On Sun, Dec 16, 2012 at 9:39 PM, Michael Ossmann <m...@ossmann.com> wrote:

> On Sun, Dec 16, 2012 at 11:27:47PM +0100, Joanna Rutkowska wrote:
> >
> > Thanks for the detailed answer! I did some more study and my
> > understating is that what you wrote above applies to (theoretical)
> > coherent demodulation. AFAIU nearly all practical receivers use
> > non-coherent demodulation (because it's cheaper, and apparently, has
> > about 1dB penalty only on sensitivity?). This non-coherent detection
> > is apparently realized using two bandpass filters centered around the
> > two frequencies.
>
> I believe you are correct that sensitivity vs. deviation is strongly
> dependent on the receiver implementation.  You may not be correct
> assuming anything about the particular receiver implementation in the
> Atmel part.
>
> > So, my understanding goes, in any practical realization, it should be
> > better (not worse at least) to use as large Fd as one can, because it
> > makes the job of the two filters easier...
> >
> > But, it's apparently not like this.

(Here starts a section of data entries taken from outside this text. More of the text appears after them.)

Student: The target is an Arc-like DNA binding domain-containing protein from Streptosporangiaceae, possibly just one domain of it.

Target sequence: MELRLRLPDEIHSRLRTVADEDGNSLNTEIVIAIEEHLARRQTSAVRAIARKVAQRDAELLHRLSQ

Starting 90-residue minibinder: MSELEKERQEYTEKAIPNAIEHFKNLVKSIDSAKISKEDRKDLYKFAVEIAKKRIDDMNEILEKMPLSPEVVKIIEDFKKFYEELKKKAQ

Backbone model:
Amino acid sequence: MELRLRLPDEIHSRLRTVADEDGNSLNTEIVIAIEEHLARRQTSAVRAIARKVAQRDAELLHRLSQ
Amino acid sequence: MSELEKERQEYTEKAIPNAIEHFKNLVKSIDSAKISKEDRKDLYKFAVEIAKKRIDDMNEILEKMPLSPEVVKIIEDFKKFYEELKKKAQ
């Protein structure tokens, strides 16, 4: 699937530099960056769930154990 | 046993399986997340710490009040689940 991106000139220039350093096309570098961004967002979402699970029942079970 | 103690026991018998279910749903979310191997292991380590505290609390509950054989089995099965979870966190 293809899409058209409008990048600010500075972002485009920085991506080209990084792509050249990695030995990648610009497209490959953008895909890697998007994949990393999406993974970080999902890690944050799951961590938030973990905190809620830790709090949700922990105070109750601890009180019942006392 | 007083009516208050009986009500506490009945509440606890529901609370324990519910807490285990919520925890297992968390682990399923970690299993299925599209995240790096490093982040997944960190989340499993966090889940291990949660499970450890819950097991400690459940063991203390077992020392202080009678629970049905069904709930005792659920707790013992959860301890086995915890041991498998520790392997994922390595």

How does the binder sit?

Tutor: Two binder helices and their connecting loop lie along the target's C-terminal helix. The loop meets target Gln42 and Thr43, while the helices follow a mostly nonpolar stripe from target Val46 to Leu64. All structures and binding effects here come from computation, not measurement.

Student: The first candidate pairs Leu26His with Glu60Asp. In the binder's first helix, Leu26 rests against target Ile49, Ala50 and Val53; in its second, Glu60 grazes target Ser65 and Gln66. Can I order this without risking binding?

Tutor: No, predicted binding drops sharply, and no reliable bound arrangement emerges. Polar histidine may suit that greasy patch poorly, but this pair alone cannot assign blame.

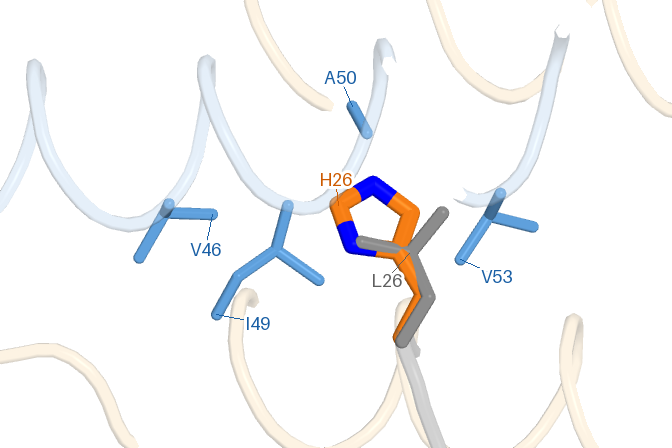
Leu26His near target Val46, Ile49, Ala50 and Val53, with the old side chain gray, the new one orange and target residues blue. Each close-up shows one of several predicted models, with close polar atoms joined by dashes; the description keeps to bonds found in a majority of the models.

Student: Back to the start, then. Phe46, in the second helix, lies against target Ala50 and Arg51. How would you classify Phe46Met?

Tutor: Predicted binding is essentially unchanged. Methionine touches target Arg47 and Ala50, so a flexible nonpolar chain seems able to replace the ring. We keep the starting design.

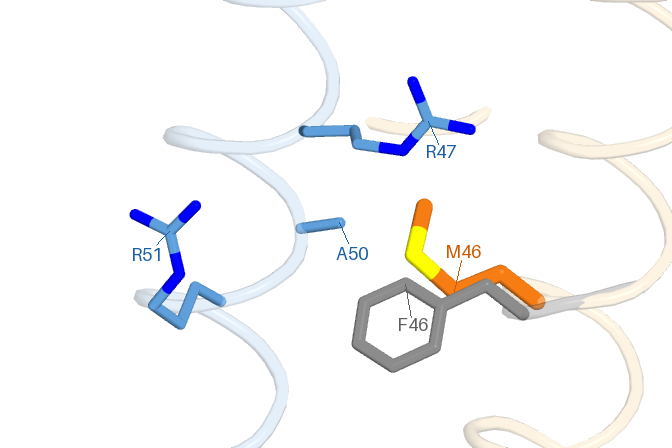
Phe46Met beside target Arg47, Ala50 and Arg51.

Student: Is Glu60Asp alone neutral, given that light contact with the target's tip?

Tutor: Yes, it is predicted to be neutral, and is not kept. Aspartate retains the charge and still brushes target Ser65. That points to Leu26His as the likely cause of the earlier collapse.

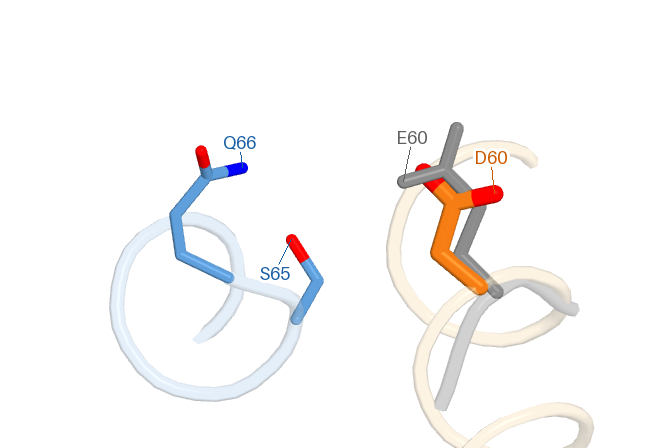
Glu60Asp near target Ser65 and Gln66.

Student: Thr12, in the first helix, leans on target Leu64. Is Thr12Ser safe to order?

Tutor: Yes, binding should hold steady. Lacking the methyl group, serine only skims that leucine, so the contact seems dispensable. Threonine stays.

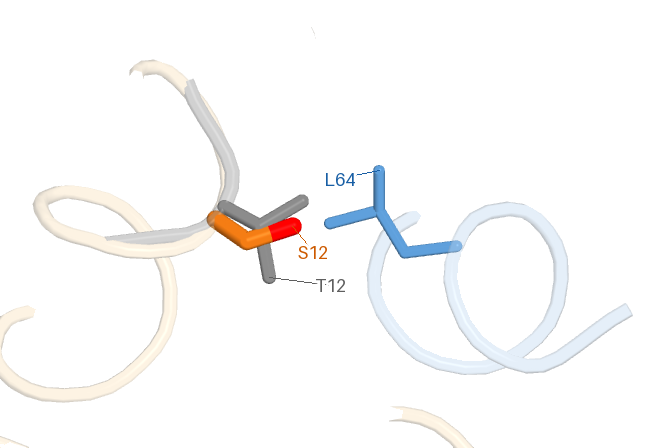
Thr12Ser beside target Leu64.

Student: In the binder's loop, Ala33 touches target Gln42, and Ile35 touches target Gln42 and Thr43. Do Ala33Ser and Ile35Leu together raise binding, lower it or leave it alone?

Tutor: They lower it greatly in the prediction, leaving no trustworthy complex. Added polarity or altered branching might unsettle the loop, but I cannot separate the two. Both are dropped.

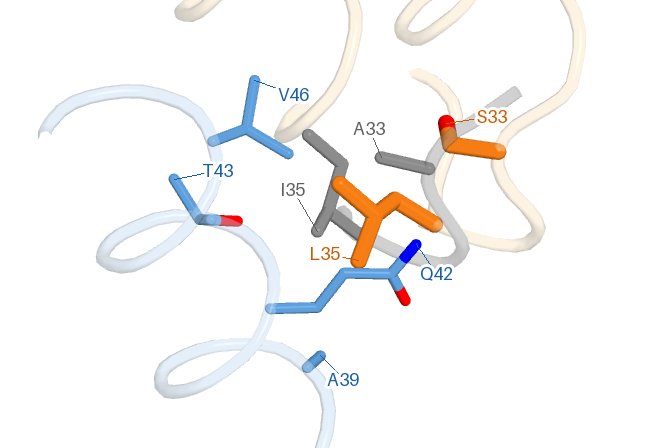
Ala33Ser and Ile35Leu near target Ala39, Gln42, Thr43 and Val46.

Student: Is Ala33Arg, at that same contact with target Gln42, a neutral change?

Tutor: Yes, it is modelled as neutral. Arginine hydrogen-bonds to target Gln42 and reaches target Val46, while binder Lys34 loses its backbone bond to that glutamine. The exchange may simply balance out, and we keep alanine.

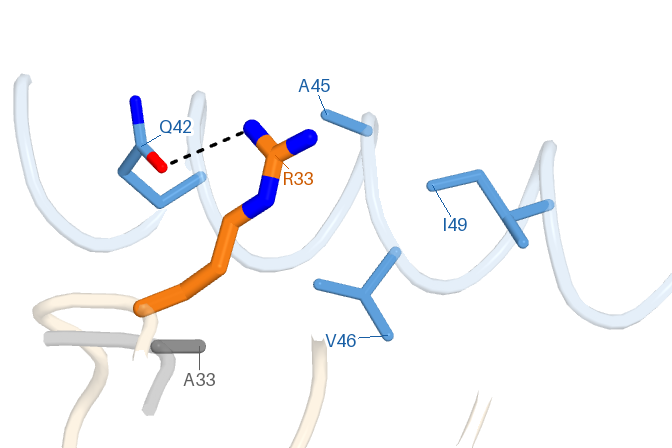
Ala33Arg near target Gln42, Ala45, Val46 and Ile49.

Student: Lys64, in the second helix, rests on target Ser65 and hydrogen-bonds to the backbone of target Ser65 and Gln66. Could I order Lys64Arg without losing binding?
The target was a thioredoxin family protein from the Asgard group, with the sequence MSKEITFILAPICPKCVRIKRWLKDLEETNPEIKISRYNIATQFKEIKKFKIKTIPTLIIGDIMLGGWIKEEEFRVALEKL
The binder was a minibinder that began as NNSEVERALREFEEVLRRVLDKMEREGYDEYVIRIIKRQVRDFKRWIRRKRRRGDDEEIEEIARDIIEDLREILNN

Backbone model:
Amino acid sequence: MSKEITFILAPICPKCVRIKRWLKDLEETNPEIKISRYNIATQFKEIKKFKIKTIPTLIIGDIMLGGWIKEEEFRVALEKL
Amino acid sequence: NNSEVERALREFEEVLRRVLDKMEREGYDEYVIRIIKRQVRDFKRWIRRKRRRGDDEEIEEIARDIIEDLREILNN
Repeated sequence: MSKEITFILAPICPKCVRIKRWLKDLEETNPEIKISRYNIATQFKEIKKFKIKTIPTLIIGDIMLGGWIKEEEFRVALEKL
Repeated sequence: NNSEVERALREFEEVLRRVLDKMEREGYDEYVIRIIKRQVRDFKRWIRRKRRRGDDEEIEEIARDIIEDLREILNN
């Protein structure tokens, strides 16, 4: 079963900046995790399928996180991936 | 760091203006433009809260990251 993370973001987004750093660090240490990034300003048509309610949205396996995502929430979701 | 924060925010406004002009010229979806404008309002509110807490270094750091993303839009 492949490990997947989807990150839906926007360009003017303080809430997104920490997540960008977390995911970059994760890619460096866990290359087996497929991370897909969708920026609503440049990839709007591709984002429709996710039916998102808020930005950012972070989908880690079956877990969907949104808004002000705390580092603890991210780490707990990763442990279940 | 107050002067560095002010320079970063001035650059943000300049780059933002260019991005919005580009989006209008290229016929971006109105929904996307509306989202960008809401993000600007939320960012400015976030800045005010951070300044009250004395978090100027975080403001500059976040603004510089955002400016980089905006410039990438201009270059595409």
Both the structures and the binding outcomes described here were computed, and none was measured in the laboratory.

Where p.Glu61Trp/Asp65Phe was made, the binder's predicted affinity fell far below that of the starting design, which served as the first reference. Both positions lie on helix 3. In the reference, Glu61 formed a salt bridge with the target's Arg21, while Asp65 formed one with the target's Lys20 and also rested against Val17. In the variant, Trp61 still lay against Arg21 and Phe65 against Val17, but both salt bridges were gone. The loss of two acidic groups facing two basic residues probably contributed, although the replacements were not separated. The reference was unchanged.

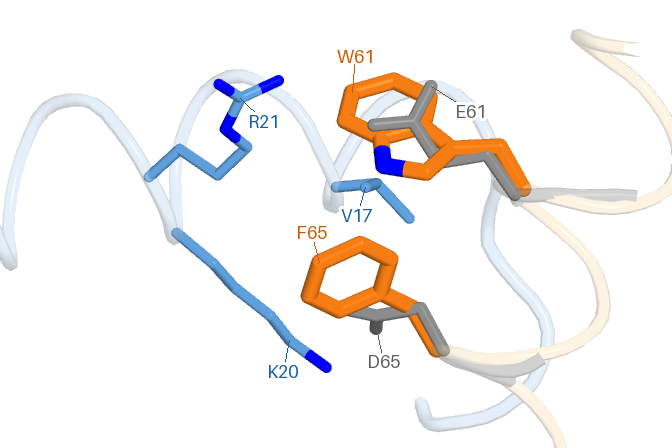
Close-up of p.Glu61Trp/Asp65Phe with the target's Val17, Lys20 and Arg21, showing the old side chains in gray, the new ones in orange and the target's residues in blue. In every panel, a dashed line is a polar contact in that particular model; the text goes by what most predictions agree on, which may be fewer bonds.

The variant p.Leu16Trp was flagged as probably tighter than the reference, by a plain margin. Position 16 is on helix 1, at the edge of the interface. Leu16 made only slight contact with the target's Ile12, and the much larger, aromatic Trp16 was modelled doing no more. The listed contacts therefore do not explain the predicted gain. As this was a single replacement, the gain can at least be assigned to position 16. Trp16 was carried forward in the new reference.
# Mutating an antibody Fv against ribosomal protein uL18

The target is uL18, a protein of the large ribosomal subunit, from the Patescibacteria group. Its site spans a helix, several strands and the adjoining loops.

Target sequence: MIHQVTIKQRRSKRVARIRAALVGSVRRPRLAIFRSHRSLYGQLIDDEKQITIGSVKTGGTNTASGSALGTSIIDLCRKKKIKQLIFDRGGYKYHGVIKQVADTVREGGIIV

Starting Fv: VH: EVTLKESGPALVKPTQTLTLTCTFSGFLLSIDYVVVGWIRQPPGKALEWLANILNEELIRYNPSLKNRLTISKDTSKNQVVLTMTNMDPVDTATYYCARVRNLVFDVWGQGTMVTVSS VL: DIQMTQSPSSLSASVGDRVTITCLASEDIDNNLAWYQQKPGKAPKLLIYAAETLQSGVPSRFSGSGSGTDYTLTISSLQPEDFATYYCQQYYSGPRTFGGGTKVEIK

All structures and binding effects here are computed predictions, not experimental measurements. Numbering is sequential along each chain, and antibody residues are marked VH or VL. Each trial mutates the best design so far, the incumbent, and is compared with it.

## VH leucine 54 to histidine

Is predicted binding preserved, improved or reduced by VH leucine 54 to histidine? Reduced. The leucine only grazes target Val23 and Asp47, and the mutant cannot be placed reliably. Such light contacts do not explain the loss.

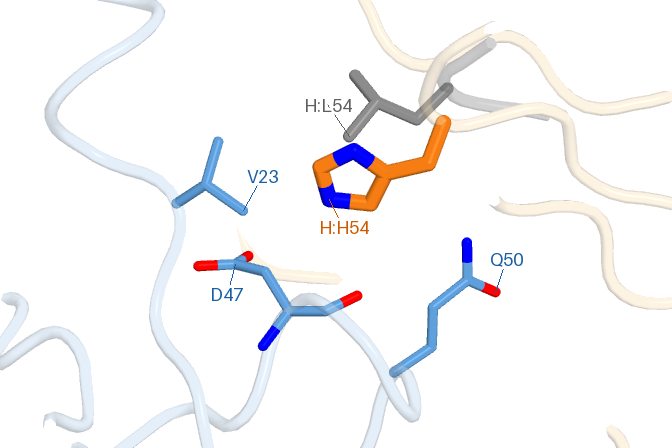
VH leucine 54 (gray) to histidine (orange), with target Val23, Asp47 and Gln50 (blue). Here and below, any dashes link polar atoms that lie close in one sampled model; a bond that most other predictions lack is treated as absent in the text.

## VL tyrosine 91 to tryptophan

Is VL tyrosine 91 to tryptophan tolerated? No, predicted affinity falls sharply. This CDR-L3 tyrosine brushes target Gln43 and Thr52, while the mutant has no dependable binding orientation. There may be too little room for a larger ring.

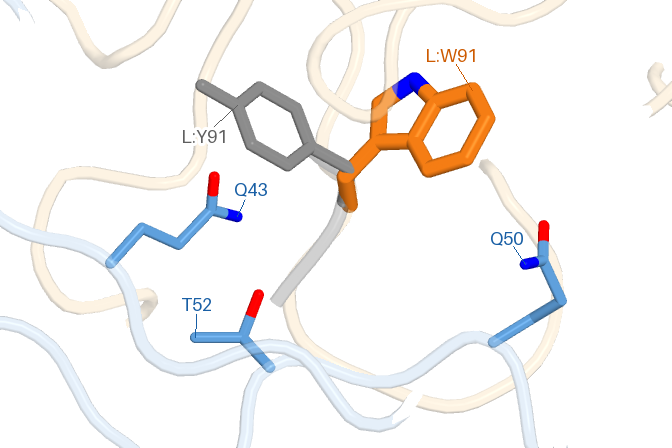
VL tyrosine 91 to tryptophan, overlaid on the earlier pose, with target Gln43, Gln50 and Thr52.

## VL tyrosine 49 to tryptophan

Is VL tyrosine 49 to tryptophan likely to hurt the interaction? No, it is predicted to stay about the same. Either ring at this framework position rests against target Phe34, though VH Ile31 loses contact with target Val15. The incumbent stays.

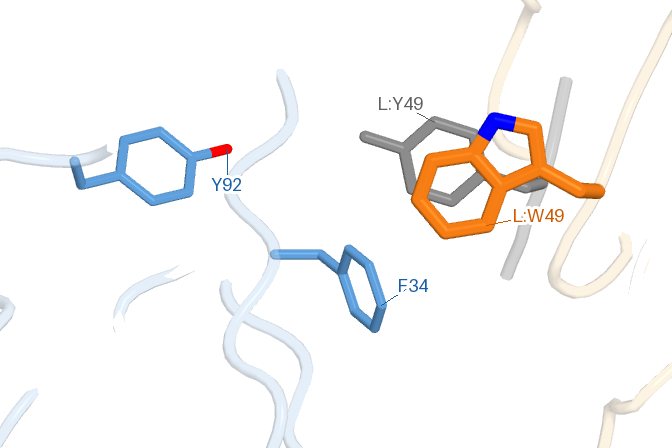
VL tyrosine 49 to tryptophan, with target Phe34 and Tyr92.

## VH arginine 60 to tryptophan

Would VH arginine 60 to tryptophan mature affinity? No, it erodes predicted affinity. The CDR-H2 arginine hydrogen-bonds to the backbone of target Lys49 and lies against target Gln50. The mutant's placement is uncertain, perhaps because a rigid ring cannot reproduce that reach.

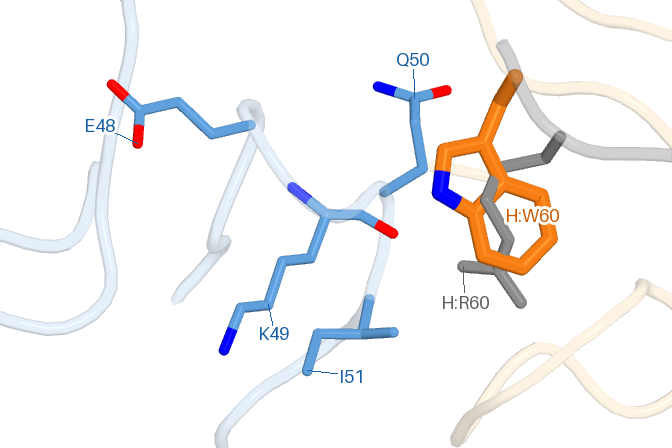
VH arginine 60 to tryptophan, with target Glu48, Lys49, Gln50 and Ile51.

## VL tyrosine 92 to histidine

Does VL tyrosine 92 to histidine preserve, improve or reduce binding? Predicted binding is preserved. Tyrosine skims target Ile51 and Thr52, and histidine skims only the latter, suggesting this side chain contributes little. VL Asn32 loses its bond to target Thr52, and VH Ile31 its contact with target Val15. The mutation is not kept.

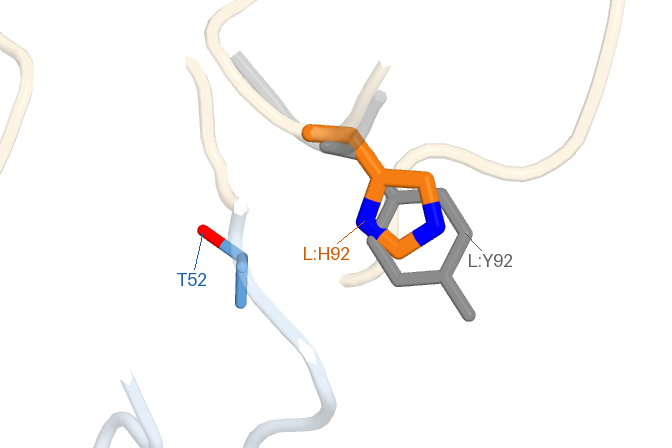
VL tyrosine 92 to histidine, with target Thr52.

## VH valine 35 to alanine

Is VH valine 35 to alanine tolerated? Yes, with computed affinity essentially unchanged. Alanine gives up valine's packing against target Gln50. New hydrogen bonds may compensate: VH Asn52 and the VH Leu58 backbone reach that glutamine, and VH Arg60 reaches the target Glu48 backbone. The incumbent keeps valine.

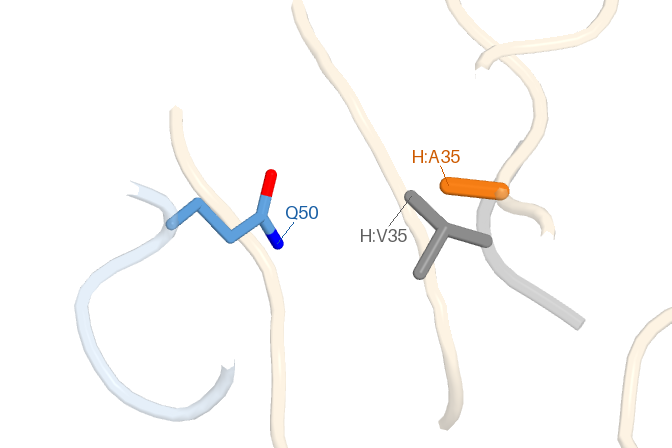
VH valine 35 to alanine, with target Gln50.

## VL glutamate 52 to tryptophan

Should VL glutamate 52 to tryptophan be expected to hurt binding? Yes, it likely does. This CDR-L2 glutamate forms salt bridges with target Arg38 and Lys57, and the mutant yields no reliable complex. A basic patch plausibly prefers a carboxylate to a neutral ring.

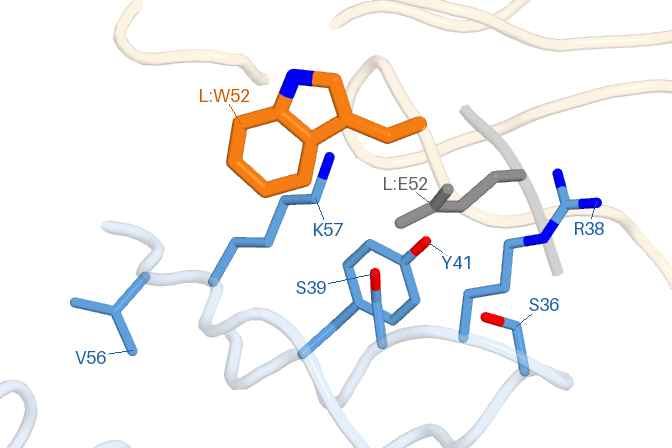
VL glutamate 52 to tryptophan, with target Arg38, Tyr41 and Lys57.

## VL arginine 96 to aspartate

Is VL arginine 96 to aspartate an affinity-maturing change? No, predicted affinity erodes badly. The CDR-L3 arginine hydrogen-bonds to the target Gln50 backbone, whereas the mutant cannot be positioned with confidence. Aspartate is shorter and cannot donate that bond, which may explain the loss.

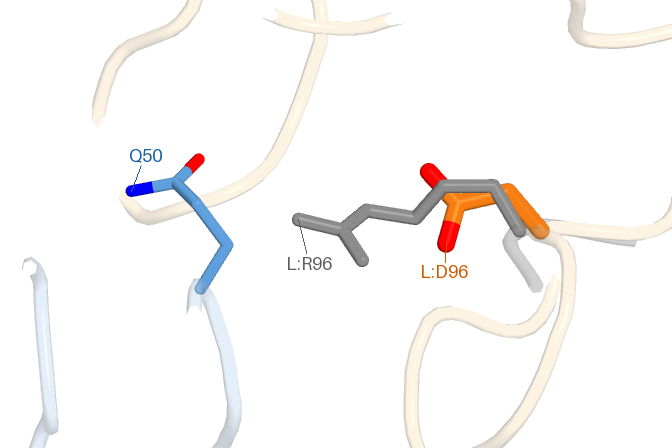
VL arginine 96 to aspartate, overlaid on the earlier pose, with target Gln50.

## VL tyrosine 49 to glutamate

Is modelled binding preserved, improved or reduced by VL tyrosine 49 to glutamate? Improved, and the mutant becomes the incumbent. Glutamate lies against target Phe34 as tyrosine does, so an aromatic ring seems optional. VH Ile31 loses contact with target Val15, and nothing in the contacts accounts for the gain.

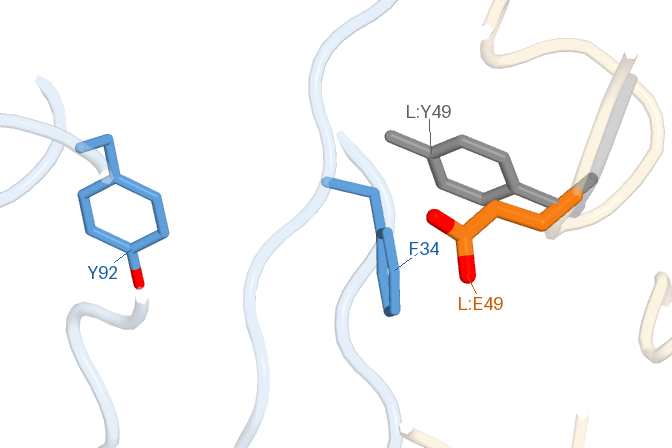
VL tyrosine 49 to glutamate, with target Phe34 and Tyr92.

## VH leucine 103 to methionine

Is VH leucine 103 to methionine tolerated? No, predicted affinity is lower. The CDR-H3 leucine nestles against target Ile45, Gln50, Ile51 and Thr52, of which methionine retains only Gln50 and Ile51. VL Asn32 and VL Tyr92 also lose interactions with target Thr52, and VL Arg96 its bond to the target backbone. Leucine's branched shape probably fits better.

Here's the link to the Atmel paper
> > I mentioned before (again, please take a look at Figure 9-2):
> >
> > www.atmel.com/Images/doc9174.pdf
>
> Making a guess about the receiver implementation, I'd say you correctly
> describe why the sensitivity improves as Fd increases toward 50 kHz.
> I'd further guess that the reason sensitivity gets worse above 50 kHz
> deviation is that the bandwidth of the signal exceeds the fixed IF
> filter in the receiver.
>

The IF filter says it's around 400kHz wide at the 3dB points, so I doubt a
50kHz deviation is hitting those limits.  They also have frequency offset
numbers which suggest they can handle significant frequency offset and
still get their data through.

Looking at the graph and reading through the datasheet it seems there is a
noise figure of around 10dB and 8.5dB SNR required to work well.  At the
120kHz deviation, we can get the input level at room temperature as such:

  -174 dBm/Hz + 10*log10(120e3*2) + 10dB + 8.5dB = -101.7dBm

Very close to the -102dBm they show in their graph.  Even at 30kHz
deviation which is shown as -107dBm on the graph comes up with a very close
-107.7dBm from the calculation.

What's actually interesting is for a value of 100kHz deviation shows on the
graph a sensitivity of -105dBm whereas the calculation comes up with
-102.5dBm.

If the receiver were actually implemented as a pair of bandpass filters as
in Figure 9-1, then the above calculation wouldn't hold since the noise
between the filters would be filtered out and not contribute to the SNR
calculation.  If the two bandpass filters actually covered -f_dev to just
below carrier and just above carrier to +f_dev they would effectively cover
the entire -f_dev to f_dev bandwidth.  If the lower cutoff of each bandpass
filter was actually pushed out (like in Figure 9-1), filtering out the
noise and limiting the bandwidth of the system to be less than the occupied
bandwidth of the transmission, that might explain what is happening.

It's really just an SNR in a given bandwidth problem.  Your two frequencies
could be hundreds of MHz apart.  If the two bandpass filters are the same
width, the effective bandwidth of the system is the same - is it not?

After writing all this, I am not sure I've convinced myself I am right or
wrong but it's fun to think about.  Thanks!